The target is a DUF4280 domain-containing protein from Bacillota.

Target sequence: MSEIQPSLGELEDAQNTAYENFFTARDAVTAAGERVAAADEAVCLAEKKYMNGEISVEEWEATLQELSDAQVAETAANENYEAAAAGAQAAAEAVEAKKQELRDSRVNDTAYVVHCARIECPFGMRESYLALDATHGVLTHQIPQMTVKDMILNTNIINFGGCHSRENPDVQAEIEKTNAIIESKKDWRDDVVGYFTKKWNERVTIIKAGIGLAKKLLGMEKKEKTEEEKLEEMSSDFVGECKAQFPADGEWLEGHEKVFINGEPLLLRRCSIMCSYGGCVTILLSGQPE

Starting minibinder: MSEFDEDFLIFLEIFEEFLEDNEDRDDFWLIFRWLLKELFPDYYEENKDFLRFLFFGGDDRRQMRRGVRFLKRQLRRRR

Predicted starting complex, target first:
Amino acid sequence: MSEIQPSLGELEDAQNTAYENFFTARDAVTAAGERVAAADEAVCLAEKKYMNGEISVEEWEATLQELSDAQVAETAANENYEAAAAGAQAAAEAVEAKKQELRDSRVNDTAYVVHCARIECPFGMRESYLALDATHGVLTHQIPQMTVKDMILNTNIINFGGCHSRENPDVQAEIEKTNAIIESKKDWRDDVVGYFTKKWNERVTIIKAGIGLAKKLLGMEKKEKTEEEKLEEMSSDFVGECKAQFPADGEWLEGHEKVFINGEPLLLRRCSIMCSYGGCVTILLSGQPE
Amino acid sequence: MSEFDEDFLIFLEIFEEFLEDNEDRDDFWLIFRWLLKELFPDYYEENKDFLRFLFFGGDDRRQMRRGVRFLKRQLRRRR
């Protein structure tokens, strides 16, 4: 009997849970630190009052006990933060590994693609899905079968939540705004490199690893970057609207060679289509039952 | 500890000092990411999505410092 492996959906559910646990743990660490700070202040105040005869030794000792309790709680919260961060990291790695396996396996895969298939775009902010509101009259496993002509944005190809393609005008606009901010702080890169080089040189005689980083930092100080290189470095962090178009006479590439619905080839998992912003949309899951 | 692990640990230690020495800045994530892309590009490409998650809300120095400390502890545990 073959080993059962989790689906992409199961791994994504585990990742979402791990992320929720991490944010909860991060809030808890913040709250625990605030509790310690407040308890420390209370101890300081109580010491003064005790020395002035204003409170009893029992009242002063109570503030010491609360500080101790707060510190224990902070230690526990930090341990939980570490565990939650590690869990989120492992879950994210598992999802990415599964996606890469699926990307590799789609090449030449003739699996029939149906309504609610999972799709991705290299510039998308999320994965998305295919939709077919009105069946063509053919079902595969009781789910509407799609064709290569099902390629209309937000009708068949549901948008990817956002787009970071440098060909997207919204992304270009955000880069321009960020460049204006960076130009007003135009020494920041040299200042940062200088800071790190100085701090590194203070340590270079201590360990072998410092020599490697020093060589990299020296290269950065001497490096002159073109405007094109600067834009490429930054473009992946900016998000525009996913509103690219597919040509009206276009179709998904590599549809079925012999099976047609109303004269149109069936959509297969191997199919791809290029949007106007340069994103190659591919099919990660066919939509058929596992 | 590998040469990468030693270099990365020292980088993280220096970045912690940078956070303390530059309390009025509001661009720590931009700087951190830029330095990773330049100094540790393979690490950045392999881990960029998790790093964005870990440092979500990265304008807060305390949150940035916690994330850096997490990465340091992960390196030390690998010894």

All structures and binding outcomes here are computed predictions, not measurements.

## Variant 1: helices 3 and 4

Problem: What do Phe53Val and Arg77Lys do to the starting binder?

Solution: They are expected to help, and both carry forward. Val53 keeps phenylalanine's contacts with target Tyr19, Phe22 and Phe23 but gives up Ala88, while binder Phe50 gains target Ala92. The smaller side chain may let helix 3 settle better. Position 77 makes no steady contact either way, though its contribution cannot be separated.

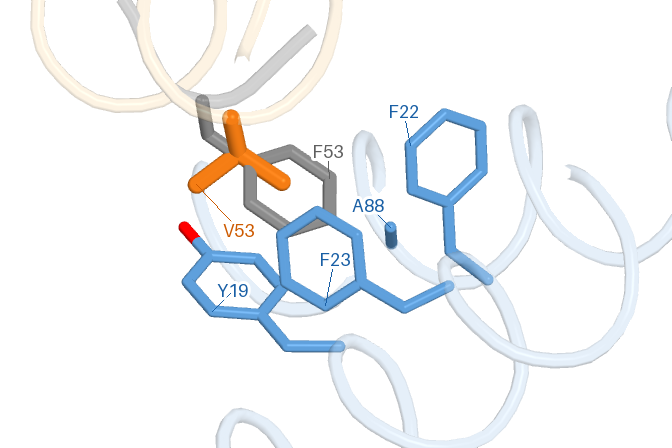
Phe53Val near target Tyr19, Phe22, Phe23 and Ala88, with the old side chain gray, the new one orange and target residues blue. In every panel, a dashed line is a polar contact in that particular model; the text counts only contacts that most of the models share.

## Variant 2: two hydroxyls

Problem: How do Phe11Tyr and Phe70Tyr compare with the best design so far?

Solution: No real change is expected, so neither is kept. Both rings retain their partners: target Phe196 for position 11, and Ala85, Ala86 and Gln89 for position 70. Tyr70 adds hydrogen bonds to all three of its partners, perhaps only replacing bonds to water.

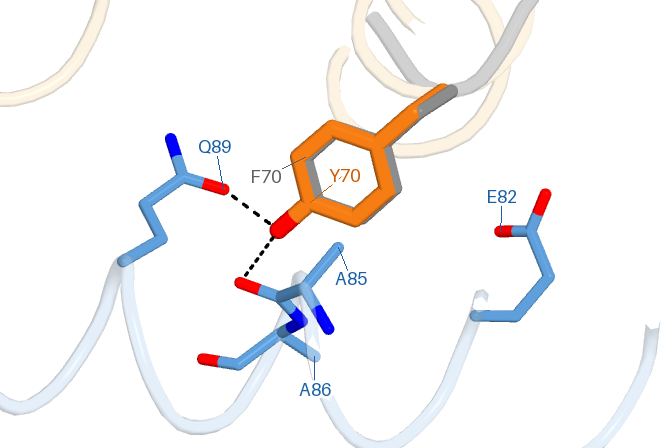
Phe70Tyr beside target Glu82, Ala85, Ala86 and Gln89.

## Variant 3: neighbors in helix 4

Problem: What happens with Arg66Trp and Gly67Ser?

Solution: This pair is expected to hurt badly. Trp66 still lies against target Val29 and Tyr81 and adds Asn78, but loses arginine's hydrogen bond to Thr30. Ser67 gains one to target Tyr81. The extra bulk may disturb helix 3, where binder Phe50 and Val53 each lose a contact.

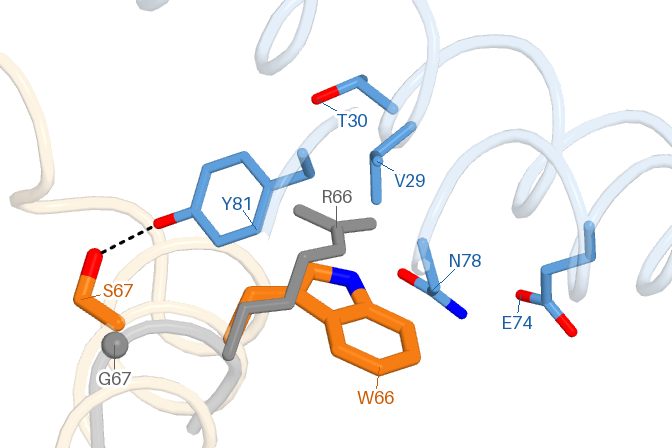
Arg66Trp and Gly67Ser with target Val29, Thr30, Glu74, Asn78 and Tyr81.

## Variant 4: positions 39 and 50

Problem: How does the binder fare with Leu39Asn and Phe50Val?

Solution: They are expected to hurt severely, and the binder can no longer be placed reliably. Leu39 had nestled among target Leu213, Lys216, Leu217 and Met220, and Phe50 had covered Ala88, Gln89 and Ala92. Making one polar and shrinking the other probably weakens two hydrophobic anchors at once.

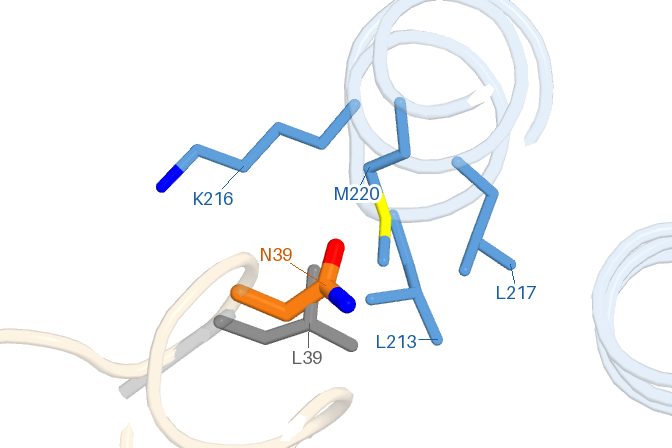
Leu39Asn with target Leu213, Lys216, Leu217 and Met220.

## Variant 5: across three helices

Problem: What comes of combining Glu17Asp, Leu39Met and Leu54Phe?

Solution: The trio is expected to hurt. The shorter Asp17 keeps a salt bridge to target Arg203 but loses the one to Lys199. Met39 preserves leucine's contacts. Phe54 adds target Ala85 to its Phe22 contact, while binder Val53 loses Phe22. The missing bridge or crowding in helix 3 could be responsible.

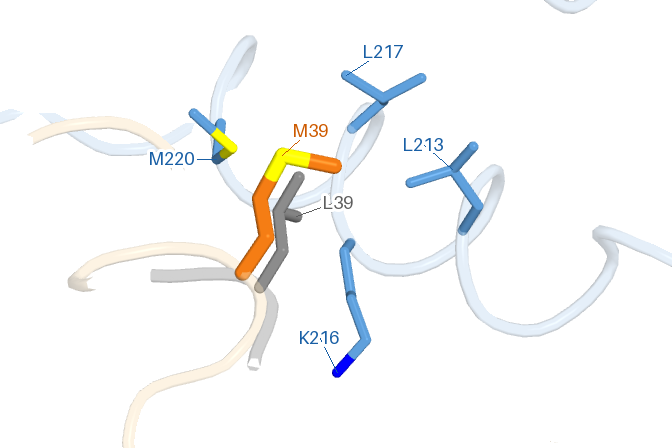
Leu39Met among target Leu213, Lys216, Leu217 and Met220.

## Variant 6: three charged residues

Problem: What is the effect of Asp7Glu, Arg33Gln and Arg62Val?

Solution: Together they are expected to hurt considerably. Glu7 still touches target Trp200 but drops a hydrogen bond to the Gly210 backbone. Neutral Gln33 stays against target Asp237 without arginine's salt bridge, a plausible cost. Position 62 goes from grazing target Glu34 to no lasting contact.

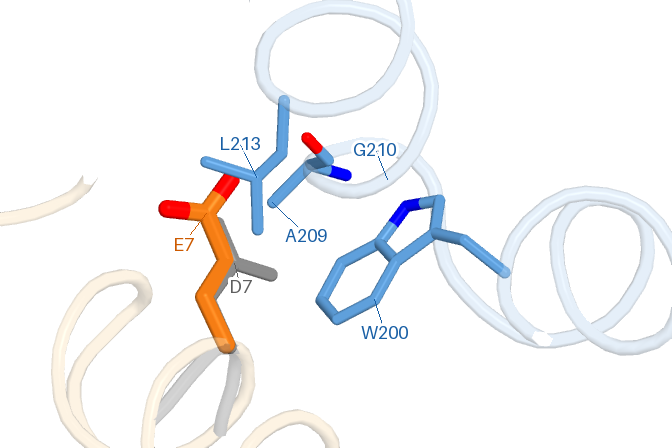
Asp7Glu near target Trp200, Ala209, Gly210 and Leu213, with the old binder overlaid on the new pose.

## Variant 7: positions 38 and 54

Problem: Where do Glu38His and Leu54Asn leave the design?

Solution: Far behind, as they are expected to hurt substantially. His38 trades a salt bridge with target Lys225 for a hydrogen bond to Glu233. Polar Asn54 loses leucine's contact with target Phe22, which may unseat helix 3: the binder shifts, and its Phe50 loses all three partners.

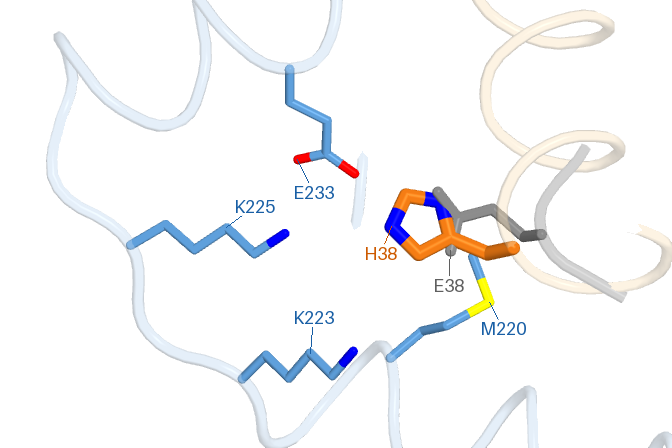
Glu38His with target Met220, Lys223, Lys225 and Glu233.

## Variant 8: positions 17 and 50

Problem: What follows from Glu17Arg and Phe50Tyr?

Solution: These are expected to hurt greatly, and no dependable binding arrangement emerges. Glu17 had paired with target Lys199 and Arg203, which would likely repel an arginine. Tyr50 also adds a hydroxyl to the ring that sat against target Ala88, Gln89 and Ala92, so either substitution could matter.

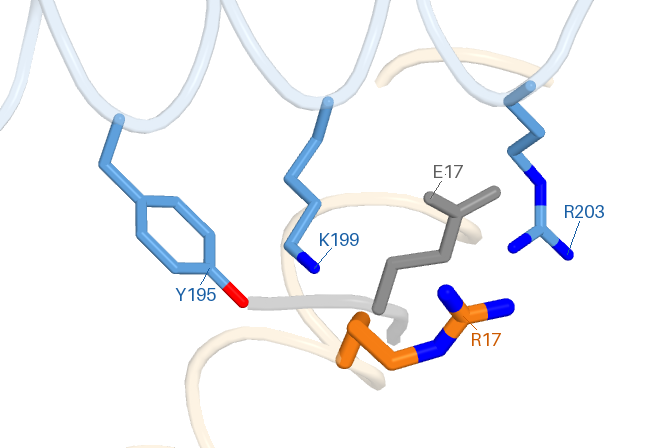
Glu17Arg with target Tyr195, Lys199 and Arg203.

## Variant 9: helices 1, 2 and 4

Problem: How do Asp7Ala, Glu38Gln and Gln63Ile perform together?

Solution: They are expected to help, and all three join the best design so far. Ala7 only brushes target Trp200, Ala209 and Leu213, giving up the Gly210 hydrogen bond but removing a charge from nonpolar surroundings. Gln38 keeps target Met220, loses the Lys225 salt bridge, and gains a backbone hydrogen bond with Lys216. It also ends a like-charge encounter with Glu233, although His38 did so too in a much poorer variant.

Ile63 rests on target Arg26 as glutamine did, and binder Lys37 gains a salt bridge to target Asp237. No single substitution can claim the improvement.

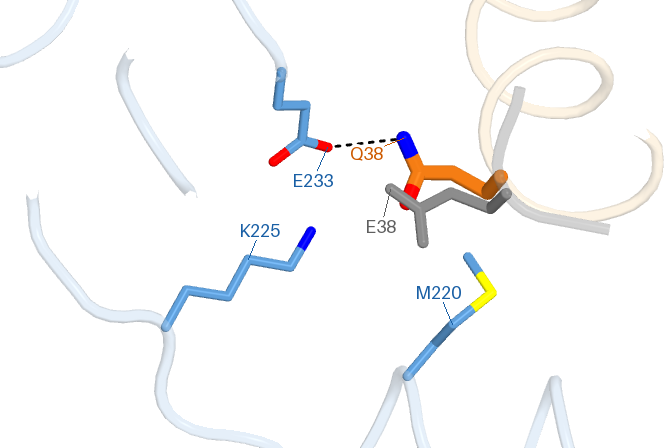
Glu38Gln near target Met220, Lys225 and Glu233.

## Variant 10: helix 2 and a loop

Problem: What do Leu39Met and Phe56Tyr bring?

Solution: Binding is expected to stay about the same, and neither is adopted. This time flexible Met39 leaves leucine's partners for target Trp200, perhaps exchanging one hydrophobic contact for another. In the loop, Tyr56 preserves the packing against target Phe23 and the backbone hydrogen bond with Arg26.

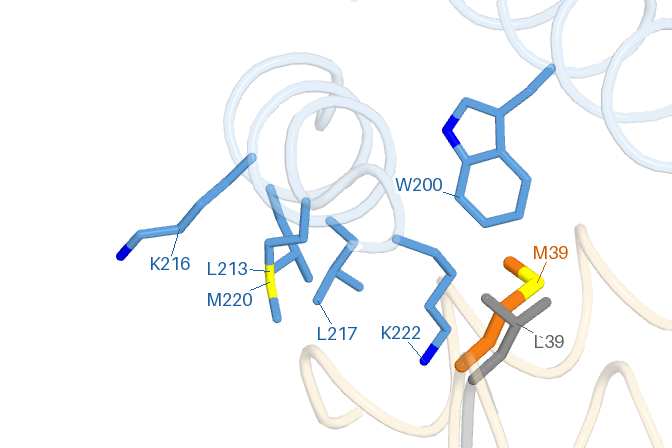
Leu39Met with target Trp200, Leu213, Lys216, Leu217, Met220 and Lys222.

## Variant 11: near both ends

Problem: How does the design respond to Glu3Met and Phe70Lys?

## EXERCISE OBJECTIVE
In the data above, the stretch from the line with "Solution: This pair" through the line with "Asp7Glu near target" is to be returned exactly, minus any pictures.

## SOLUTION TO THE EXERCISE
Solution: This pair is expected to hurt badly. Trp66 still lies against target Val29 and Tyr81 and adds Asn78, but loses arginine's hydrogen bond to Thr30. Ser67 gains one to target Tyr81. The extra bulk may disturb helix 3, where binder Phe50 and Val53 each lose a contact.

Arg66Trp and Gly67Ser with target Val29, Thr30, Glu74, Asn78 and Tyr81.

## Variant 4: positions 39 and 50

Problem: How does the binder fare with Leu39Asn and Phe50Val?

Solution: They are expected to hurt severely, and the binder can no longer be placed reliably. Leu39 had nestled among target Leu213, Lys216, Leu217 and Met220, and Phe50 had covered Ala88, Gln89 and Ala92. Making one polar and shrinking the other probably weakens two hydrophobic anchors at once.

Leu39Asn with target Leu213, Lys216, Leu217 and Met220.

## Variant 5: across three helices

Problem: What comes of combining Glu17Asp, Leu39Met and Leu54Phe?

Solution: The trio is expected to hurt. The shorter Asp17 keeps a salt bridge to target Arg203 but loses the one to Lys199. Met39 preserves leucine's contacts. Phe54 adds target Ala85 to its Phe22 contact, while binder Val53 loses Phe22. The missing bridge or crowding in helix 3 could be responsible.

Leu39Met among target Leu213, Lys216, Leu217 and Met220.

## Variant 6: three charged residues

Problem: What is the effect of Asp7Glu, Arg33Gln and Arg62Val?

Solution: Together they are expected to hurt considerably. Glu7 still touches target Trp200 but drops a hydrogen bond to the Gly210 backbone. Neutral Gln33 stays against target Asp237 without arginine's salt bridge, a plausible cost. Position 62 goes from grazing target Glu34 to no lasting contact.

Asp7Glu near target Trp200, Ala209, Gly210 and Leu213, with the old binder overlaid on the new pose.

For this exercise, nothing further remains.